• _The problem_: Copy each line below holding "surface".

Recorded data
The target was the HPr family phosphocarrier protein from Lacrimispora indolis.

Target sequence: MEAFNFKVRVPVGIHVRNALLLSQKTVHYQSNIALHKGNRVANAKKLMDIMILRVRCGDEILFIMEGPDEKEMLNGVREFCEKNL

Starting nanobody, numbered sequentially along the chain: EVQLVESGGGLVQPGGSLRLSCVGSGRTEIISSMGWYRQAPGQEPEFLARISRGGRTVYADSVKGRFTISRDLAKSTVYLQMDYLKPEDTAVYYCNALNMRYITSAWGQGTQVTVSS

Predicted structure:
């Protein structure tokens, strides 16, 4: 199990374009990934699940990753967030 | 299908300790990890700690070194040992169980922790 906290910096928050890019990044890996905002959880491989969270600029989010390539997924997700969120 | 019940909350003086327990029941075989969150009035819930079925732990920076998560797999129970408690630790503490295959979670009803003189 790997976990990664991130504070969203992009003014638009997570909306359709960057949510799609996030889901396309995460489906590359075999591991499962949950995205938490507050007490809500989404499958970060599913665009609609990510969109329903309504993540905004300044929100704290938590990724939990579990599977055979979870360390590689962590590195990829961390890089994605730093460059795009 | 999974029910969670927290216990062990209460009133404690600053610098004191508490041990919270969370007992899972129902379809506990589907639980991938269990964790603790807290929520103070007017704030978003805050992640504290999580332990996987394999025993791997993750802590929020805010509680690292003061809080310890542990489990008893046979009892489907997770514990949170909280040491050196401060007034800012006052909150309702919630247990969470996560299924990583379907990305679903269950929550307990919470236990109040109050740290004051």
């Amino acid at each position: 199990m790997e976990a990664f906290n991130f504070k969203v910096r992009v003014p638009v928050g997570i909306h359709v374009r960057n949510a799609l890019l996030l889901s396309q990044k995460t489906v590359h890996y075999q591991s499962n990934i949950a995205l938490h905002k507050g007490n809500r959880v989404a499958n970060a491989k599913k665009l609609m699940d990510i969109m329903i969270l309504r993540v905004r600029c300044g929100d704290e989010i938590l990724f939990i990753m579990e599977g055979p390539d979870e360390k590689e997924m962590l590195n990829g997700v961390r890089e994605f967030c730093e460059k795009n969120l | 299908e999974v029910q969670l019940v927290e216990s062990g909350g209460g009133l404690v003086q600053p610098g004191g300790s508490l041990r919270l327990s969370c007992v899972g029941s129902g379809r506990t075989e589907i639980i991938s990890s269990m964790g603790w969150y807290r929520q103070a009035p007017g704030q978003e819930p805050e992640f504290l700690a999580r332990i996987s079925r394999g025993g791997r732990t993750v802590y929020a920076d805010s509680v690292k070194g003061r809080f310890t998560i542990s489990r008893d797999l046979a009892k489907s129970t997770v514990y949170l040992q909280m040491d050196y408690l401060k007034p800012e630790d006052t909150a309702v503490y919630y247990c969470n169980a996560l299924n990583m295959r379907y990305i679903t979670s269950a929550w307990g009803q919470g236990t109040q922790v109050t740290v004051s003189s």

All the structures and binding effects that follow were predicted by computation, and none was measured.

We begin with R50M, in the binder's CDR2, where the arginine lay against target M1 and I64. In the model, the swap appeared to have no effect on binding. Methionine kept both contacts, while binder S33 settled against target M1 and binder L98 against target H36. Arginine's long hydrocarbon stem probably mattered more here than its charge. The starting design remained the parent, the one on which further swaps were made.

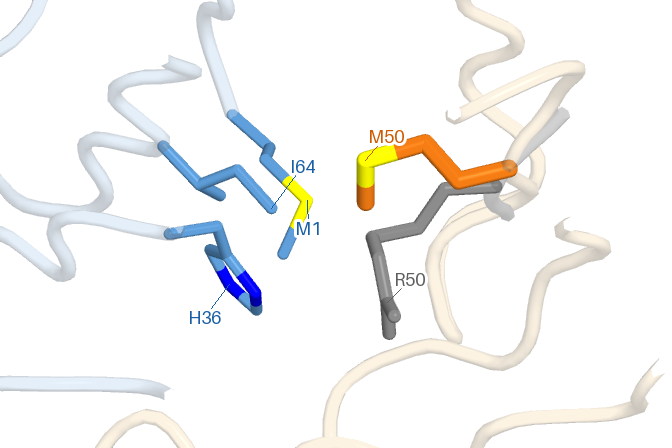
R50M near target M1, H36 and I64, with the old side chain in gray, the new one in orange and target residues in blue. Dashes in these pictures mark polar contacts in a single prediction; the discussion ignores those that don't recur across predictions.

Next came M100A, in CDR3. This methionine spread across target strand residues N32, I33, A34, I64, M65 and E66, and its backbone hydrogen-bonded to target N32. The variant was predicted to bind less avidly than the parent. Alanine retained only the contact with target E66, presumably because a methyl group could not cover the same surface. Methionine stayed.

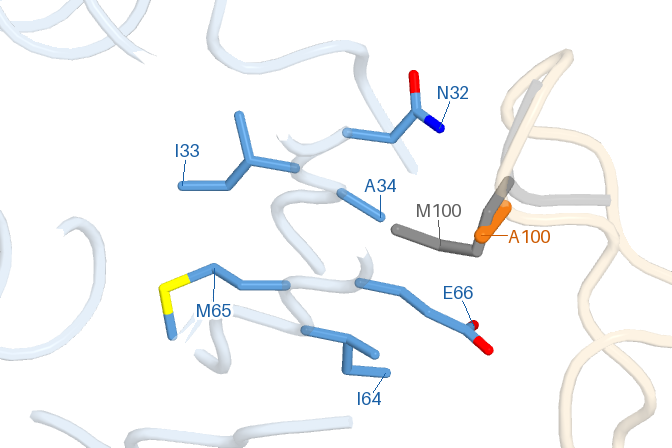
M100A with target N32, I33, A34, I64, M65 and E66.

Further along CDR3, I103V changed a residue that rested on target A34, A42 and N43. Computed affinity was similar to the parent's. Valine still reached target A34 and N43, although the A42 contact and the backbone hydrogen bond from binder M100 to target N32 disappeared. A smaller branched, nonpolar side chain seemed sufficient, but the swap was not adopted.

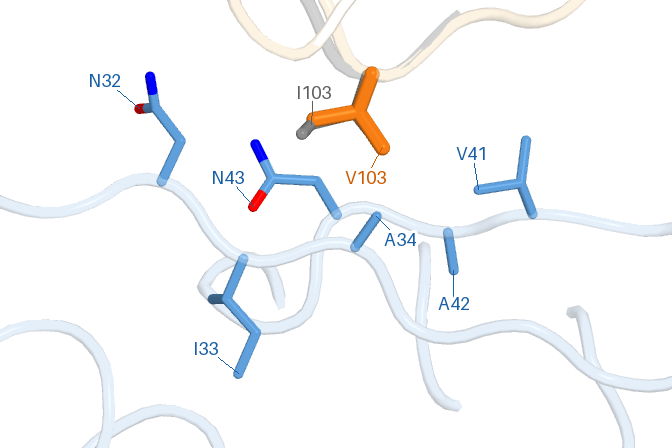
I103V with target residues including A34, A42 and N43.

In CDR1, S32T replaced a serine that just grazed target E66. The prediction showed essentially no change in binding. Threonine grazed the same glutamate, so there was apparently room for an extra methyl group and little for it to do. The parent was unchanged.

==

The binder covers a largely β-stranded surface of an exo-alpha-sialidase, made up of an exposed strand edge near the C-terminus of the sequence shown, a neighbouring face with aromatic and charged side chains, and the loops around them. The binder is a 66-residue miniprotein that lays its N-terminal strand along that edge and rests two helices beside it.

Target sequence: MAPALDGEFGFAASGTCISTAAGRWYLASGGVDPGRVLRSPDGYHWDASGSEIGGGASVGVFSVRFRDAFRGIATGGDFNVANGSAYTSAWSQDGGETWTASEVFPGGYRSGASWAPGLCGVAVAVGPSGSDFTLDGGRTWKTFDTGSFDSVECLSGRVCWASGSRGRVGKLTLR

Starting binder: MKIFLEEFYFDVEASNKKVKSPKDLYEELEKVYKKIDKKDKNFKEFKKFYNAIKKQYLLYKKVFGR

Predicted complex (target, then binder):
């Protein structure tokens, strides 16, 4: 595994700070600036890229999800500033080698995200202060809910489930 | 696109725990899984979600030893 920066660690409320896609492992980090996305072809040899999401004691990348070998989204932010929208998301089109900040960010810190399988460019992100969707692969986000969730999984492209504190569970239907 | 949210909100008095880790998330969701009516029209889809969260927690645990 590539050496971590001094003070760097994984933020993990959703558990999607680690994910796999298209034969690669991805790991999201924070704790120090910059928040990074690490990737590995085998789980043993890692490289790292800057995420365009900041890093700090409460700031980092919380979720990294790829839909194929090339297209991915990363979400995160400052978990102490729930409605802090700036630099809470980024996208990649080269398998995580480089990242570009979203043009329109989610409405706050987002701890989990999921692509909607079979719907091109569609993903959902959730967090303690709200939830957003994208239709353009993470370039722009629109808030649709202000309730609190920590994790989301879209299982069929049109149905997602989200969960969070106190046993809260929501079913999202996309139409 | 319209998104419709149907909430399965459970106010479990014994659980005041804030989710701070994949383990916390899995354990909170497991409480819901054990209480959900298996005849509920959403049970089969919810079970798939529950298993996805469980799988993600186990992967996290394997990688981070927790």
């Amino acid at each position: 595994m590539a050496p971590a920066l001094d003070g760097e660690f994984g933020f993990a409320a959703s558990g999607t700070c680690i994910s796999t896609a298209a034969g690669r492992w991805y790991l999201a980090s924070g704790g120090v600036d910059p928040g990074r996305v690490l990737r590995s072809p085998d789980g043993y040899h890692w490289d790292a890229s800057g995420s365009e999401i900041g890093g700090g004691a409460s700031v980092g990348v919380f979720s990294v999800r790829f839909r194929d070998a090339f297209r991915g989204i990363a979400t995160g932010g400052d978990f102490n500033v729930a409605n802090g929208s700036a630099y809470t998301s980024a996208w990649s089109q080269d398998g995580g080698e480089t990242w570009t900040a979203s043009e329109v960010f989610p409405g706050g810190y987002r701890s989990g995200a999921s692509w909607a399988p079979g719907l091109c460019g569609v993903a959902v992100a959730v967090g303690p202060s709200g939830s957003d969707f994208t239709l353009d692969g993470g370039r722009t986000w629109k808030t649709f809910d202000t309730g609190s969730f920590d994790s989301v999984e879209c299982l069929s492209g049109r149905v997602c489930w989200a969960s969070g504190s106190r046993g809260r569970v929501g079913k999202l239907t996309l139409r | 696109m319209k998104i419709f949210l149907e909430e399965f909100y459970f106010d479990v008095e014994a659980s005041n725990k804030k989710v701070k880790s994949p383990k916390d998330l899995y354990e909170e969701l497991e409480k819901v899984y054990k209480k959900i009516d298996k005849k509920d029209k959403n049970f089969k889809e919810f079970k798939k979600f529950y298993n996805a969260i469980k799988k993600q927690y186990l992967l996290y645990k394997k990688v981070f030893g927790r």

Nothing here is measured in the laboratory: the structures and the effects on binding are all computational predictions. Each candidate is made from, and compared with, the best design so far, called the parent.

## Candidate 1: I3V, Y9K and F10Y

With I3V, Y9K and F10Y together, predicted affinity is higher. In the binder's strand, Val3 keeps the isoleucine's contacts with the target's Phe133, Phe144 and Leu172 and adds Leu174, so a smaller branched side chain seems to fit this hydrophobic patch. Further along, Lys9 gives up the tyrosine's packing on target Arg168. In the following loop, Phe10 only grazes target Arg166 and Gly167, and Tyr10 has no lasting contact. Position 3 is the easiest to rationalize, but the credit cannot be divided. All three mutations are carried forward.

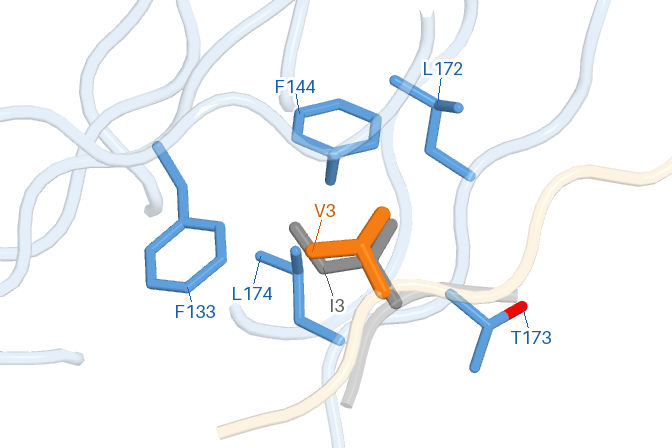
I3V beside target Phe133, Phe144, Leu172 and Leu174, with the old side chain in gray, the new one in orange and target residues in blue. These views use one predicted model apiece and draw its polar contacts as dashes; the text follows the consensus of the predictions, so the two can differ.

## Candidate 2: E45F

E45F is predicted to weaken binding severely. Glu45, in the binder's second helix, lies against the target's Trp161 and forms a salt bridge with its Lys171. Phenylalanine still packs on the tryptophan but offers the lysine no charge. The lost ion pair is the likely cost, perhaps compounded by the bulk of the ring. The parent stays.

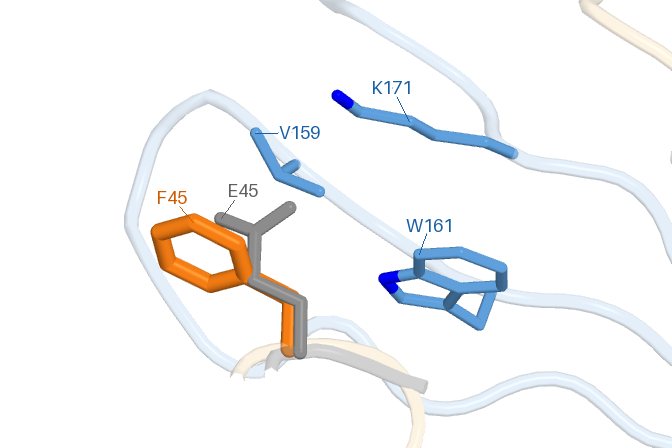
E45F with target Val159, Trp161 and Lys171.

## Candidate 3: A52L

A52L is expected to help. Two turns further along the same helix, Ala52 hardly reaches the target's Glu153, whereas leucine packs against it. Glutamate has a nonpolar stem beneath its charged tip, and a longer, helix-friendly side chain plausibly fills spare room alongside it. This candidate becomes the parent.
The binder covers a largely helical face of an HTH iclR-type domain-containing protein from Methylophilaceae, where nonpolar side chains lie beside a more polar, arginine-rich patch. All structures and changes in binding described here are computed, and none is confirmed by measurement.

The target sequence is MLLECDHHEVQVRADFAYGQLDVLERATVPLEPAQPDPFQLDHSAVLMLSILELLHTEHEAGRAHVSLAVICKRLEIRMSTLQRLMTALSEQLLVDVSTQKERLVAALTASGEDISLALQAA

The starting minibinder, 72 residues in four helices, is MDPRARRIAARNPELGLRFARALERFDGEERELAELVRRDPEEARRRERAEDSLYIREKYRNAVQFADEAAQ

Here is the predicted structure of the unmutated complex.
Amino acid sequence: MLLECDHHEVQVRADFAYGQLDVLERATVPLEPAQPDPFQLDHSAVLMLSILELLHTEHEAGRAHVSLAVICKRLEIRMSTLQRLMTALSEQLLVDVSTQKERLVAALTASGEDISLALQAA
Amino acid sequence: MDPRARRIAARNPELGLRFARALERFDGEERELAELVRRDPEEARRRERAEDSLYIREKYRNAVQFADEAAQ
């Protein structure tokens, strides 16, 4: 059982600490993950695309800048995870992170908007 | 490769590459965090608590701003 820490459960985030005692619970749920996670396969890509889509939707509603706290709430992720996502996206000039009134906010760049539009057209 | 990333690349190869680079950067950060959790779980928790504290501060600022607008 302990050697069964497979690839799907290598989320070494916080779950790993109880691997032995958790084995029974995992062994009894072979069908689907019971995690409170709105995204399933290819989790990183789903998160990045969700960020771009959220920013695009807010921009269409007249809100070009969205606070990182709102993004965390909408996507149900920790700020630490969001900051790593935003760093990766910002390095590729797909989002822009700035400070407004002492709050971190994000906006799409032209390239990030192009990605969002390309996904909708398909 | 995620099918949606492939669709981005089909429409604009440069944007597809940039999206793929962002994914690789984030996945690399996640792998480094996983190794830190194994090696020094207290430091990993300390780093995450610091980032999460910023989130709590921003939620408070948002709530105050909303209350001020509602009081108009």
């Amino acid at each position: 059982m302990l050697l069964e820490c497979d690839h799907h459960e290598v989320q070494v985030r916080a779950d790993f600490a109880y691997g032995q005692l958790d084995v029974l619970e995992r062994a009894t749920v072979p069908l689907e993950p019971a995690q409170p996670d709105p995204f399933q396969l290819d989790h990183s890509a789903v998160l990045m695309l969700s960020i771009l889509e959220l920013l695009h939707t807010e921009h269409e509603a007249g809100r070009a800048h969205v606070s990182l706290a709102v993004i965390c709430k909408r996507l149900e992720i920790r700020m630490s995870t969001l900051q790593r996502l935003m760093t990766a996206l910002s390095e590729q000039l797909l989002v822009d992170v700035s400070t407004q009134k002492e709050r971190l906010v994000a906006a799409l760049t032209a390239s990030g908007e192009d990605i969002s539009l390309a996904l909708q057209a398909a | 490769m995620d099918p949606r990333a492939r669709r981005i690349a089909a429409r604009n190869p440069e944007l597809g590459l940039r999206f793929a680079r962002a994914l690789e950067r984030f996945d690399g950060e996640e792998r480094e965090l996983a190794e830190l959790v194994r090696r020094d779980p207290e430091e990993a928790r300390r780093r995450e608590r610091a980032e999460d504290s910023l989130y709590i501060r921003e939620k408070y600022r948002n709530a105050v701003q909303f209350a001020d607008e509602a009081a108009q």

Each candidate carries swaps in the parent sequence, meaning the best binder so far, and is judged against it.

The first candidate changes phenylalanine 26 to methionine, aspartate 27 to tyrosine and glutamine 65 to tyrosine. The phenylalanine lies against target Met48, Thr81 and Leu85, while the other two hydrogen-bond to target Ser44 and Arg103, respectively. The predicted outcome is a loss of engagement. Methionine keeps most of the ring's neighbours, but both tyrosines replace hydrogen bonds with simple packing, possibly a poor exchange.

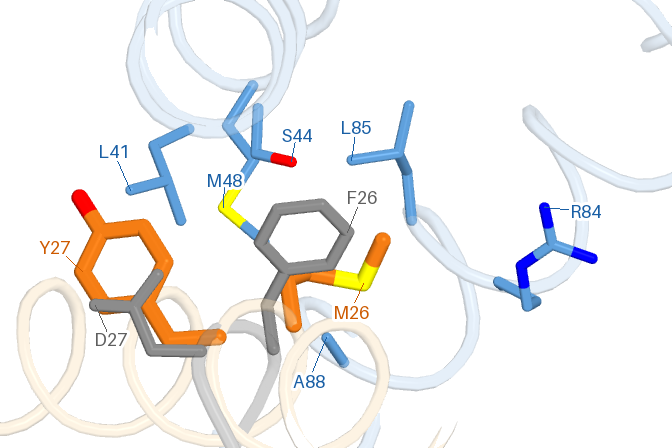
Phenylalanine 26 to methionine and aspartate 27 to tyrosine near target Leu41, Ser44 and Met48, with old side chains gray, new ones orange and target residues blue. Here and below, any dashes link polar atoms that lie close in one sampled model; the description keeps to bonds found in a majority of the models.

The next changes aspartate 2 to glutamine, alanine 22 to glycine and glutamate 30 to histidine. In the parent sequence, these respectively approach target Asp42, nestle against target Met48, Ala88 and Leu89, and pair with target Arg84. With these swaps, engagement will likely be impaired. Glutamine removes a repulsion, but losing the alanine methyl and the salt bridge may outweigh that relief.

• _Exercise solution_:
Next came M100A, in CDR3. This methionine spread across target strand residues N32, I33, A34, I64, M65 and E66, and its backbone hydrogen-bonded to target N32. The variant was predicted to bind less avidly than the parent. Alanine retained only the contact with target E66, presumably because a methyl group could not cover the same surface. Methionine stayed.
The binder covers a largely β-stranded surface of an exo-alpha-sialidase, made up of an exposed strand edge near the C-terminus of the sequence shown, a neighbouring face with aromatic and charged side chains, and the loops around them. The binder is a 66-residue miniprotein that lays its N-terminal strand along that edge and rests two helices beside it.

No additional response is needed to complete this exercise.